The rest of the journey is downhill, hundreds of little electric blue beetles are here. On one pile of poo on the pathside there seem to be at least fifty all rolling over each other in glee. I eat lunch formed of Comte, Apples and hunks of bread on a neat little outcrop of rocks amongst a very open stretch of pine woodland, I treat myself to some more songs from my phone and text England to let it know I’m ok. A cyclist moving at speed is the only person I see all afternoon. I also pass several concrete bunkers built into the forest, small windows and scars of gunfire. I try and creep inside one but my rucksack doesnt fit and I use this as an excuse to avoid admitting I find it a bit too alarming.
The edge of Turkheim is covered in vineyards, these are the first I’ve seen since champagne and these are dedicated to wine, caves are built into the hills beneat them as I arrive into the old town centre. I circle the campsite, desperate for an entrance, for a shower, for a sit down, to get this thing off and not have to put it on again for at least a few hours. I lie down in the sun in my own corner near my exploded pile of things and drift in and out of sleep. Opening my eyes occasionally a giant bird circles the air above. 3pm.
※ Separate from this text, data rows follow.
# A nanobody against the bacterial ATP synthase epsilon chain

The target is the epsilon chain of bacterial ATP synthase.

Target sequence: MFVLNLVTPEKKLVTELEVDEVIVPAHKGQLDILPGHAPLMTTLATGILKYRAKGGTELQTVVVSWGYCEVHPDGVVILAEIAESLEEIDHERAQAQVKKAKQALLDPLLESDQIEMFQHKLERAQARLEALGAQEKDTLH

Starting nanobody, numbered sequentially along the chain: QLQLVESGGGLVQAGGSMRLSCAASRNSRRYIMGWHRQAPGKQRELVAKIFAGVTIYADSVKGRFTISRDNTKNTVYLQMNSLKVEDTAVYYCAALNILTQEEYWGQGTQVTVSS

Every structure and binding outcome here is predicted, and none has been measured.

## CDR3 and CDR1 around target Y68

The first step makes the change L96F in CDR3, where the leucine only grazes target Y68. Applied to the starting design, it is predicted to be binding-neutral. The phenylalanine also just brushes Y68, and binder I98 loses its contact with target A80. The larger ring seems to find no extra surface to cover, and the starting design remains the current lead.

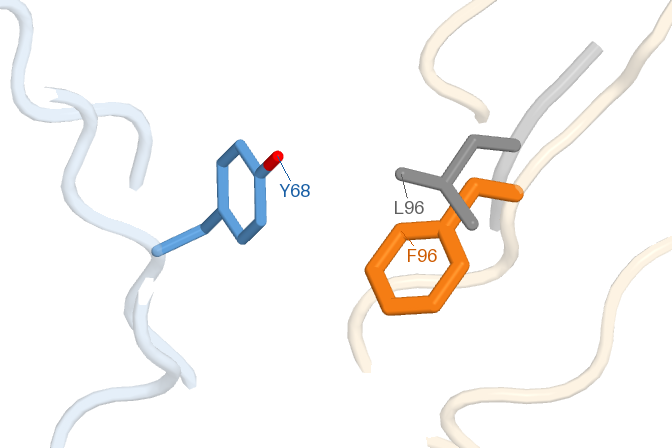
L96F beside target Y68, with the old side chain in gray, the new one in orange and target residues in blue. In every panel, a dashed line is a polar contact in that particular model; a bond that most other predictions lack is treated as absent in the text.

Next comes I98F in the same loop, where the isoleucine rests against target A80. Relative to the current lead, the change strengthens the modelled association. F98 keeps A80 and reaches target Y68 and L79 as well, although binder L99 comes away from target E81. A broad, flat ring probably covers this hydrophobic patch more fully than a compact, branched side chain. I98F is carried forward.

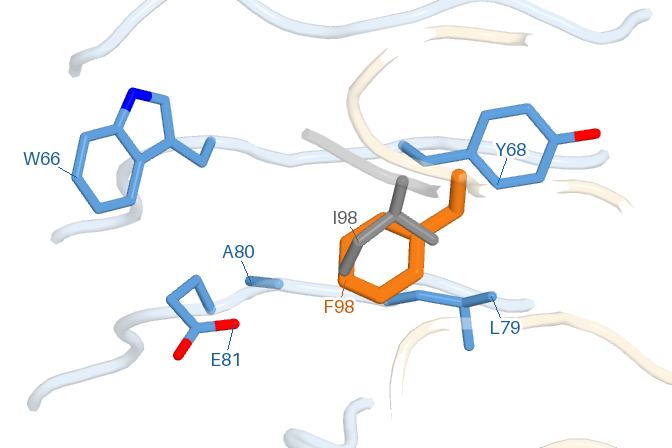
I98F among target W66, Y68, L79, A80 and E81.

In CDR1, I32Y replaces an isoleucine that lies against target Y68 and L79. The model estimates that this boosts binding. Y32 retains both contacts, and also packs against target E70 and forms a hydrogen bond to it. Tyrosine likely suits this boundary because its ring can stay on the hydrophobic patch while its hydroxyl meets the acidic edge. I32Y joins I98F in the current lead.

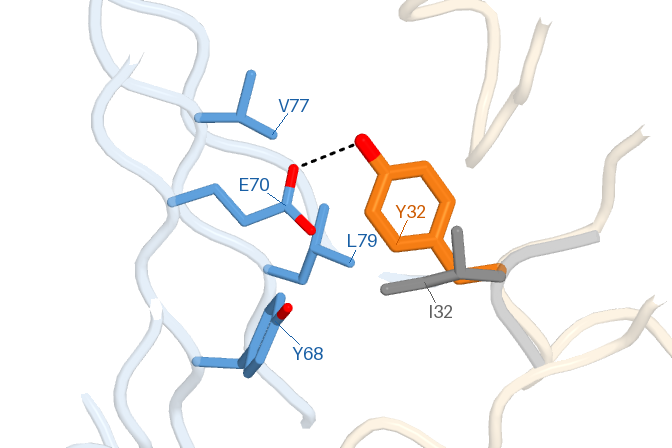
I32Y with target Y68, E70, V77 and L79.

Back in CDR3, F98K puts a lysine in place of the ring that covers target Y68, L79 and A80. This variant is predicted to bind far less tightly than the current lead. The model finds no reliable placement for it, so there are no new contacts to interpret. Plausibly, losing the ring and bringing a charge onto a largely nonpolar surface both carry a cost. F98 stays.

For the duration of my trip across France I have passed through villages that have just had or are just about to have fetes, festivals or parties of some sort, but now, in Turkheim was my time. I arrived into town the evening of the towns Fete De La Musique! On offer were several things, an accordian orchestra, a covers act playing Doors songs amongst other things and a young punk-funk trio called, somewhat incongruously The Noseshits. Hmmm. Choices.
Turkheim by the way has an incredibly quaint 16th century town centre, all bright pastel buildings and wooden frames, eccentric clock faces and shops full of tea towels, that sort of thing. Old town gates with rickety stairwells up the sides, a pub called Le Homme Savage which was, at the moment I walked passed it blasting out Total Eclipse of the Heart by Bonnies Tyler. Further down the street some kids were pumping trance classics out of their bedroom window and round the corner the ubiquitous French hiphop also from some upstairs windows, somewhat reminiscent of La Haine. I enjoyed a bierre Picon in the backyard and was tricked into excitement by a Hummingbird Moth that fed on the pub flowers. I did not however, particularly enjoy the noseshits. The Accordian orchestra on the other hand were a bit fantastic.